The Knesset votes on the nation-state bill, July 19, 2018.
(photo credit: MARC ISRAEL SELLEM)
Arthur Finkelstein died last year, but his dangerous and divisive legacy lives on. Finkelstein was the American political consultant behind Benjamin Netanyahu’s first election victory in 1996 and, over the years, Netanyahu has never veered from Finkelstein’s cynical playbook, regardless of the damage it causes to Israel’s delicate social fabric.
When declaring the establishment of the State of Israel, despite clear knowledge that war with the Arab world was about to break out, the country’s founders nevertheless had the foresight to realize that if the Jewish state was to flourish in the future, the new country had to ensure equality of rights for all its citizens, irrespective of religion, race or sex.
There was no need for a clause in the Declaration of Independence promising to anchor the status of the Druze and Circassian communities in law, as Netanyahu is now proposing in an attempt to smooth over Druze feelings, because 70 years ago, equality of all citizens (in theory at least, if not in practice) was a given. But in Netanyahu’s new world order, based more on George Orwell’s Animal Farm than the Bible, it’s apparent that some are more equal than others.
Due to the totally to-be-expected backlash and hurt his Nation-State Law has caused among the Druze community, Netanyahu is now trying to buy their silence by promising a special package of benefits to members of minority groups, such as the Druze and Circassians, who serve in the security forces. Which of course raises the question: what about minority groups, such as haredim, who refuse to serve in the IDF? Ah yes, they’re Jews, so they can rely on favored status regardless of whether they fulfill their civic obligations or not.
To be fair, Netanyahu’s haredi coalition partners were not enthusiastic supporters of the Nation-State Law. As Knesset member Moshe Gafni told a closed meeting of the United Torah Judaism leadership, the law “is a bad law,” provoking anger in the international community and causing a needless argument with Israel’s Arab citizens.
One of the little-known facts about life in the Knesset is the closeness of some haredi Knesset members and their counterparts on the Joint List. This is due to their understanding that both haredim and Arab citizens are unpopular minorities and need to work together at times to ensure the mainstream majority does not ride roughshod over their rights.
In the end though, according to Gafni (as reported by Channel 11 news), the UTJ Knesset members supported the law because Netanyahu told them: I need this law, and if you support me on this, I’ll give you what you want on the IDF draft law. As the IDF draft law, the latest attempt to regulate the exemption of yeshiva students from mandatory military service, is the key issue on the haredi parties’ agenda, it’s no surprise the haredi MKs toed the coalition line.

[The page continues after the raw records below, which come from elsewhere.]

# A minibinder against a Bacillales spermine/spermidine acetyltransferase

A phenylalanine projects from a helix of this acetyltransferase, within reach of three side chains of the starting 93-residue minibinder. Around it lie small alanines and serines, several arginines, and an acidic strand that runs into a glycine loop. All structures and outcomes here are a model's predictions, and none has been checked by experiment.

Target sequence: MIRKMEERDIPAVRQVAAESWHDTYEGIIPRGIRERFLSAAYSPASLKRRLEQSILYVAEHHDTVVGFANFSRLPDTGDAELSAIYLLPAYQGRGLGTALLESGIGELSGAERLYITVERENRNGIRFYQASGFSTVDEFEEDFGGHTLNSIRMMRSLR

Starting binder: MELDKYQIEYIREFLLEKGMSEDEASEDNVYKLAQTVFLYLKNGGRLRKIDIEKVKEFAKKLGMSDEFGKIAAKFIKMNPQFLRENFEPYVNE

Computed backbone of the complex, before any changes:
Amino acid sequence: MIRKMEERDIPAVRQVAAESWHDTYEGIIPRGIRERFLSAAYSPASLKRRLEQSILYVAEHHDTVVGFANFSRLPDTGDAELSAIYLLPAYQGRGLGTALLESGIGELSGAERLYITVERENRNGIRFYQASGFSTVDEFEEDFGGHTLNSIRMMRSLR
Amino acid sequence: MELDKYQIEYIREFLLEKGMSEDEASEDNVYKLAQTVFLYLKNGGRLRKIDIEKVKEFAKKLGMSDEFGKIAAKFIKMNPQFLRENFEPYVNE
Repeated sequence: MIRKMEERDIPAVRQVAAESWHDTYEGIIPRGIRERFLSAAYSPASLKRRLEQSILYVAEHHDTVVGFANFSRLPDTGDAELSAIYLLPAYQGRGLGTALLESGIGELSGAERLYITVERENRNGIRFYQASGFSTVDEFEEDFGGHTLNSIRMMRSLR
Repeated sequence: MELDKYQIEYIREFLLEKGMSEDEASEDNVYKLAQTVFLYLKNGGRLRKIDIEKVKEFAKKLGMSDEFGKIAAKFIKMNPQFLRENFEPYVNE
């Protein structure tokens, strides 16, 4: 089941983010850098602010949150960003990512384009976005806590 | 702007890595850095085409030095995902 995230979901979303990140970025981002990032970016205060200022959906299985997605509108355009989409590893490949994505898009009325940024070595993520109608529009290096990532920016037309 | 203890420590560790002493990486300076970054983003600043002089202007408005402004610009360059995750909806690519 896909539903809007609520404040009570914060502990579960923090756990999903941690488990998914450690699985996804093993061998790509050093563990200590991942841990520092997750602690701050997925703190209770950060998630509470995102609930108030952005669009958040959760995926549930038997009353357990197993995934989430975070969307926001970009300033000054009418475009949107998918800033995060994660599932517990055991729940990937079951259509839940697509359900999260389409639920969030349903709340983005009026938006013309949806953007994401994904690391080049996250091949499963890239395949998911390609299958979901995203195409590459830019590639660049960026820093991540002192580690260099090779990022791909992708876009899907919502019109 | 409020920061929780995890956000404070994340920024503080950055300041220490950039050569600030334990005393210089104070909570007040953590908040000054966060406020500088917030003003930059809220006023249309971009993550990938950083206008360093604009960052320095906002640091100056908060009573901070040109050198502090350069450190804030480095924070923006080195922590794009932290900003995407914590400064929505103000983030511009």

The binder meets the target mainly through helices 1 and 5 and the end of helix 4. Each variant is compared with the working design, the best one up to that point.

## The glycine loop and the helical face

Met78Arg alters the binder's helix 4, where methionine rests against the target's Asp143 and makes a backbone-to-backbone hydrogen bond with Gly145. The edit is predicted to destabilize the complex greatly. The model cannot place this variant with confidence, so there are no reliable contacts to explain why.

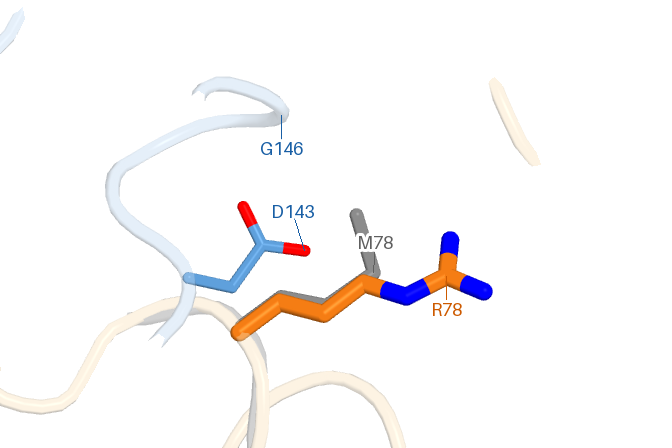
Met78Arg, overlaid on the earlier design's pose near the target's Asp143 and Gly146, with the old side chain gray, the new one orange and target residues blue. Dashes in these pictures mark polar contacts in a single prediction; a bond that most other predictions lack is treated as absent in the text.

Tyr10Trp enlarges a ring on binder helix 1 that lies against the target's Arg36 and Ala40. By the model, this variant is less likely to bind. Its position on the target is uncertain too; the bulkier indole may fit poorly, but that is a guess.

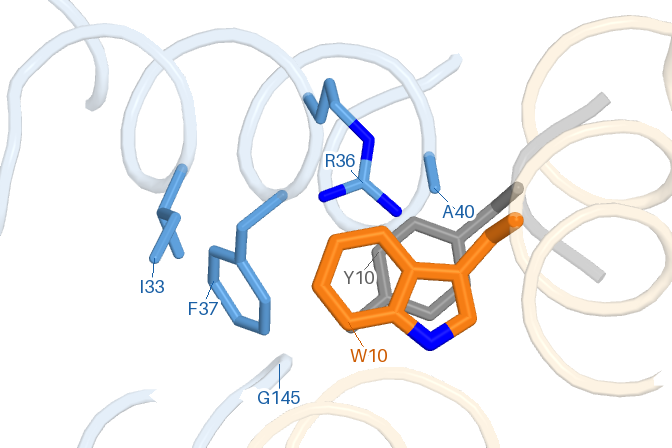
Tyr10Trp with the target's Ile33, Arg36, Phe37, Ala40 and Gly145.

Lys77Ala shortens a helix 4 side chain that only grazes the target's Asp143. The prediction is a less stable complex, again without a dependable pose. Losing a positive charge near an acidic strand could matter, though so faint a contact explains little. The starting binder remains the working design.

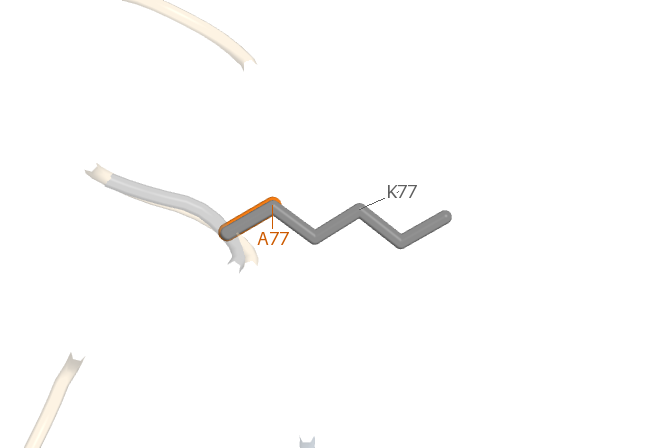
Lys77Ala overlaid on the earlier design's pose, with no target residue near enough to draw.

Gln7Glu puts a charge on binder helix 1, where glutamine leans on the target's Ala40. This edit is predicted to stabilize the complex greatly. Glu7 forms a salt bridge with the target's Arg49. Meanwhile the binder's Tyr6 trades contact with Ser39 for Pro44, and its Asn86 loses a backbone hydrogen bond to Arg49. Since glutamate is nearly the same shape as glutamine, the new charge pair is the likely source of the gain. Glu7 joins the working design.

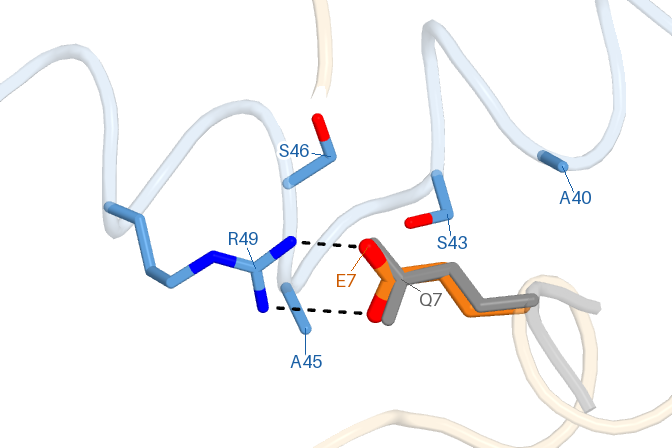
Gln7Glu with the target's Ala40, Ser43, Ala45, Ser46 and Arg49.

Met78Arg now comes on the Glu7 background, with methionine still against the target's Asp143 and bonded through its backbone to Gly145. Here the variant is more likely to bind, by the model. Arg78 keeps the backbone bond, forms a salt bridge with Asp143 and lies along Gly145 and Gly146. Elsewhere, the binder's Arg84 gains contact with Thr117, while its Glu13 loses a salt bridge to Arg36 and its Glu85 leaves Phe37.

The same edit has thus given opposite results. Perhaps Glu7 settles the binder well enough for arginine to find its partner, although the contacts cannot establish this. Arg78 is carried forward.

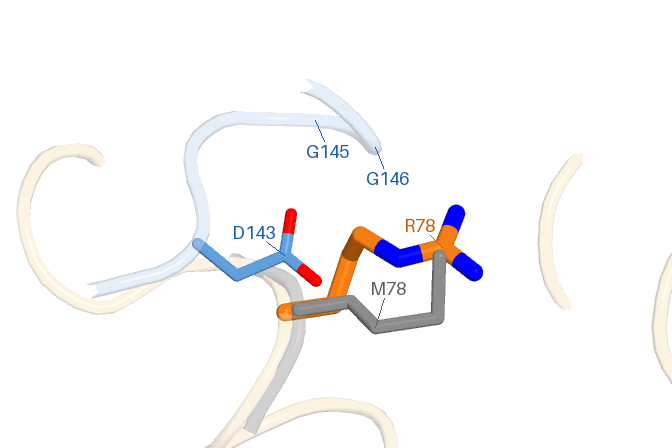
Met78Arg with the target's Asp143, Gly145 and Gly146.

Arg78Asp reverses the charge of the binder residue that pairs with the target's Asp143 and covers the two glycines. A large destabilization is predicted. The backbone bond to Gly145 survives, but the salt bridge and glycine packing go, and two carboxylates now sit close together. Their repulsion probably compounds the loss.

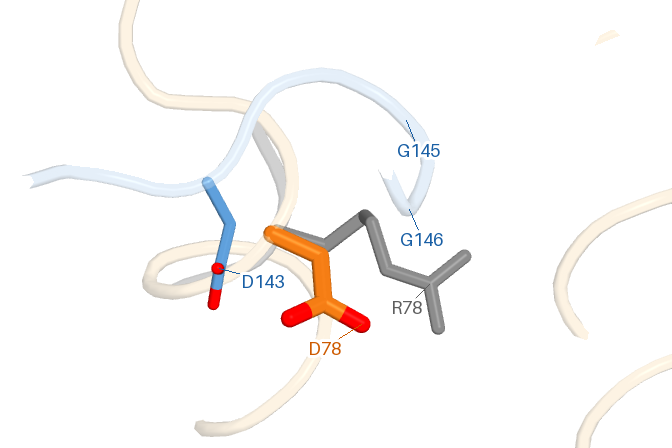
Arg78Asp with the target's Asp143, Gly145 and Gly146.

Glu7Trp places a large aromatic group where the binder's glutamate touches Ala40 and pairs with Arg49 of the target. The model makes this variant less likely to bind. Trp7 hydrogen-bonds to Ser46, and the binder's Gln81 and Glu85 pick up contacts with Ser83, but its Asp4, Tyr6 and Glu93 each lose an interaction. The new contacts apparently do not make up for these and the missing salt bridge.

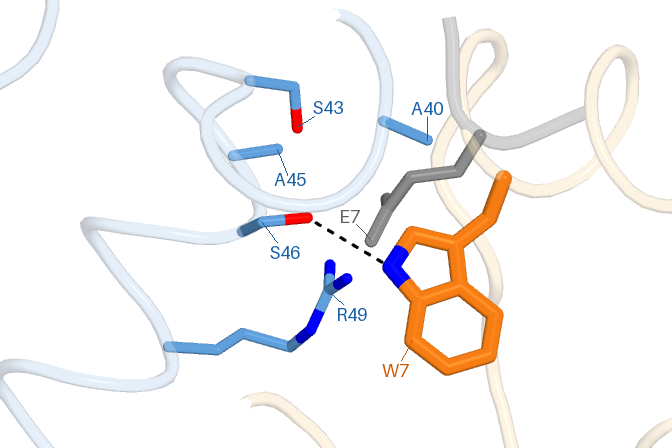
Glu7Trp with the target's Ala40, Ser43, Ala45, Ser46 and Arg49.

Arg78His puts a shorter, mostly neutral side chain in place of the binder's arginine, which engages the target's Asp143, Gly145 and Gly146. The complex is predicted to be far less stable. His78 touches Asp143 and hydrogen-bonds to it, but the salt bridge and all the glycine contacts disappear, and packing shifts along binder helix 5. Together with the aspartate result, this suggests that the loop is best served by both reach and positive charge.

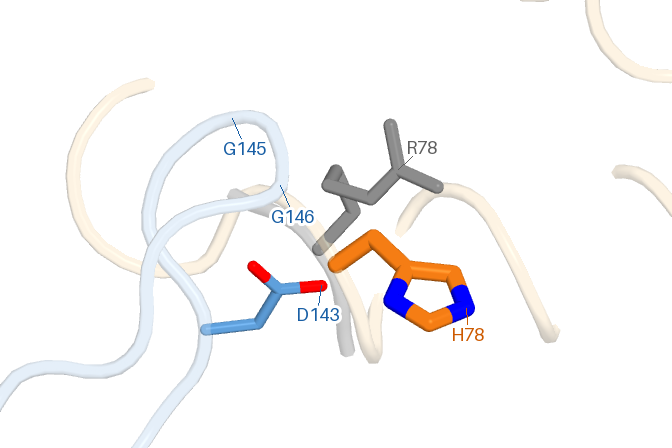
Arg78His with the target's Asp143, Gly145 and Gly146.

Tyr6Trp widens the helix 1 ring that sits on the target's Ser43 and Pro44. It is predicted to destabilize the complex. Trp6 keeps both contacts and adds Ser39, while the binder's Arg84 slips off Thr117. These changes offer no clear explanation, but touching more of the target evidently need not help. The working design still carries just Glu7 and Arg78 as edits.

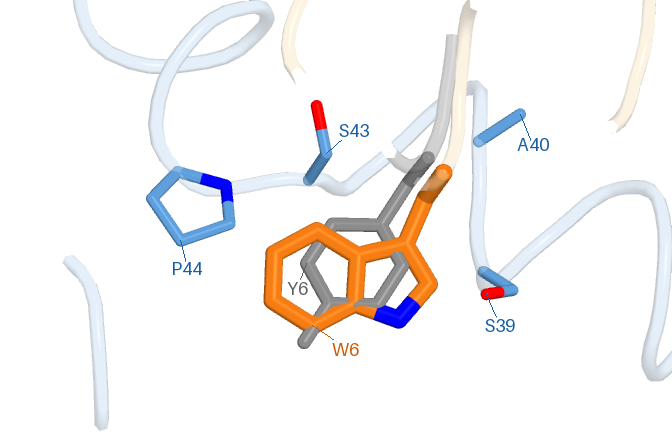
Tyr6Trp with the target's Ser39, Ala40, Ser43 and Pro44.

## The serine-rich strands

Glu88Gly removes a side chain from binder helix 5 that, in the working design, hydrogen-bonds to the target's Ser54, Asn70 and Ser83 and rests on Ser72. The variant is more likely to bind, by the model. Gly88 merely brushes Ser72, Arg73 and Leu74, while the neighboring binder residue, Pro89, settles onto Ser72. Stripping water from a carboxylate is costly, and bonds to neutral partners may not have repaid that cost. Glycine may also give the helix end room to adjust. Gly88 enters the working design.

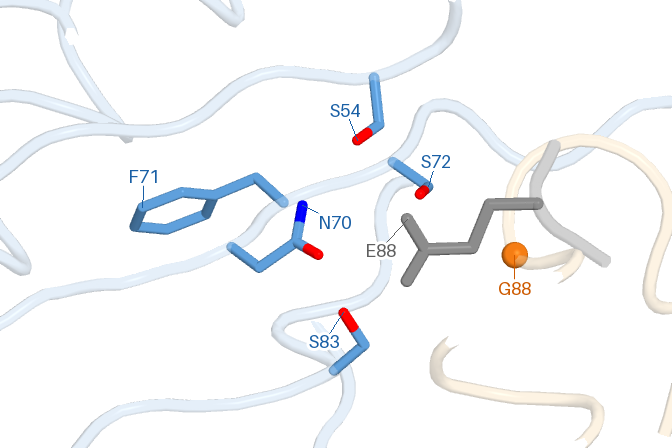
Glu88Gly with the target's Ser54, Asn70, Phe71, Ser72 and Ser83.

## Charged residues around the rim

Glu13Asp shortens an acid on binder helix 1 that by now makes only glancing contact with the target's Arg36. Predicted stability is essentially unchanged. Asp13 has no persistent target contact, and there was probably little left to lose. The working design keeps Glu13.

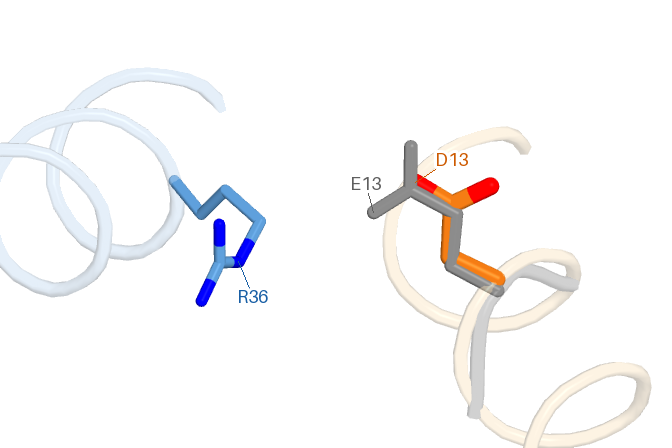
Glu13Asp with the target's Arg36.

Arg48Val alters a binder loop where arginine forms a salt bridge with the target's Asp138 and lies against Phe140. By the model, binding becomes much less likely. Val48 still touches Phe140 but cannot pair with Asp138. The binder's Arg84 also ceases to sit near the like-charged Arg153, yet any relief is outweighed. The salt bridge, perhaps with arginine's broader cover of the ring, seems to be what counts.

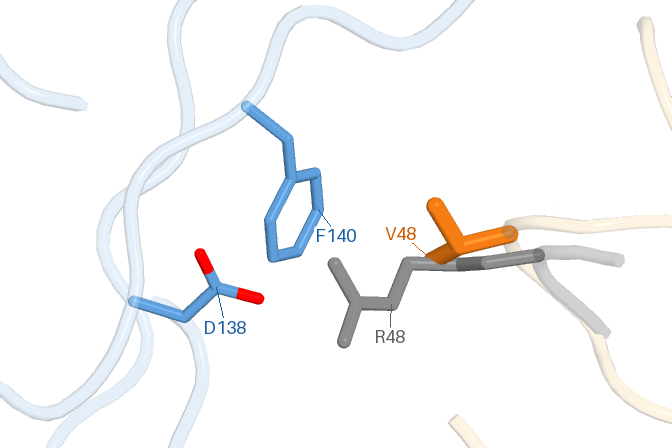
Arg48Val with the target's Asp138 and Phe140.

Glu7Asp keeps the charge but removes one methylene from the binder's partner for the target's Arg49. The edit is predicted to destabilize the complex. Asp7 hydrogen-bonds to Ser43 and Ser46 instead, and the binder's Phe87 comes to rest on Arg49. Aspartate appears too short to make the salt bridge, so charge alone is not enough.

Divide and rule is Netanyahu’s default setting for governing. Rather than seek to provide a unifying vision behind which the whole country can rally, Netanyahu bases his leadership on galvanizing his base and ruthlessly delegitimizing any opposition, regardless of the divisiveness and at times conflict such tactics cause.
Back in 1996, his winning campaign slogan was “Netanyahu is good for the Jews,” which was clearly understood by the electorate to also mean “Netanyahu is bad for the Arabs,” thereby writing off one-fifth of the country’s citizens. In his first term as prime minister, seeking to curry favor with one of Shas’s spiritual leaders, Netanyahu sought to demonize his political opposition further by whispering in the ancient rabbi’s ear: “The Left has forgotten what it means to be Jewish.”
Surpassing himself in 2015, Netanyahu managed to kill two birds with one stone with his panic-stricken Election Day video in which he declared: “The rule of the Right is in danger, Arab voters are coming in droves to the ballot boxes. Left-wing NGOs are bringing them in buses,” hitting hard at both Arabs and leftists in the same message. For once, even Netanyahu himself realized he had gone too far and, once his election victory was secured, apologized to the Arab community for his remarks.
The Nation-State Law is Netanyahu’s latest retreat into his divide-and-rule strategy. The legislation introduces no positive change to Israel’s body of laws; its sole purpose is to build up the narrow, nationalistic feelings among Netanyahu’s base by deliberately unsettling the large Arab minority.
The one thing this legislation does highlight is the fact that Netanyahu is preparing for an early election, probably in the spring, reworking the hate-fueled tactics created over two decades ago by his former American spin doctor, with no consideration for the damage to Israel’s democracy such a scorched-earth policy creates.The writer is a former editor-in-chief of The Jerusalem Post.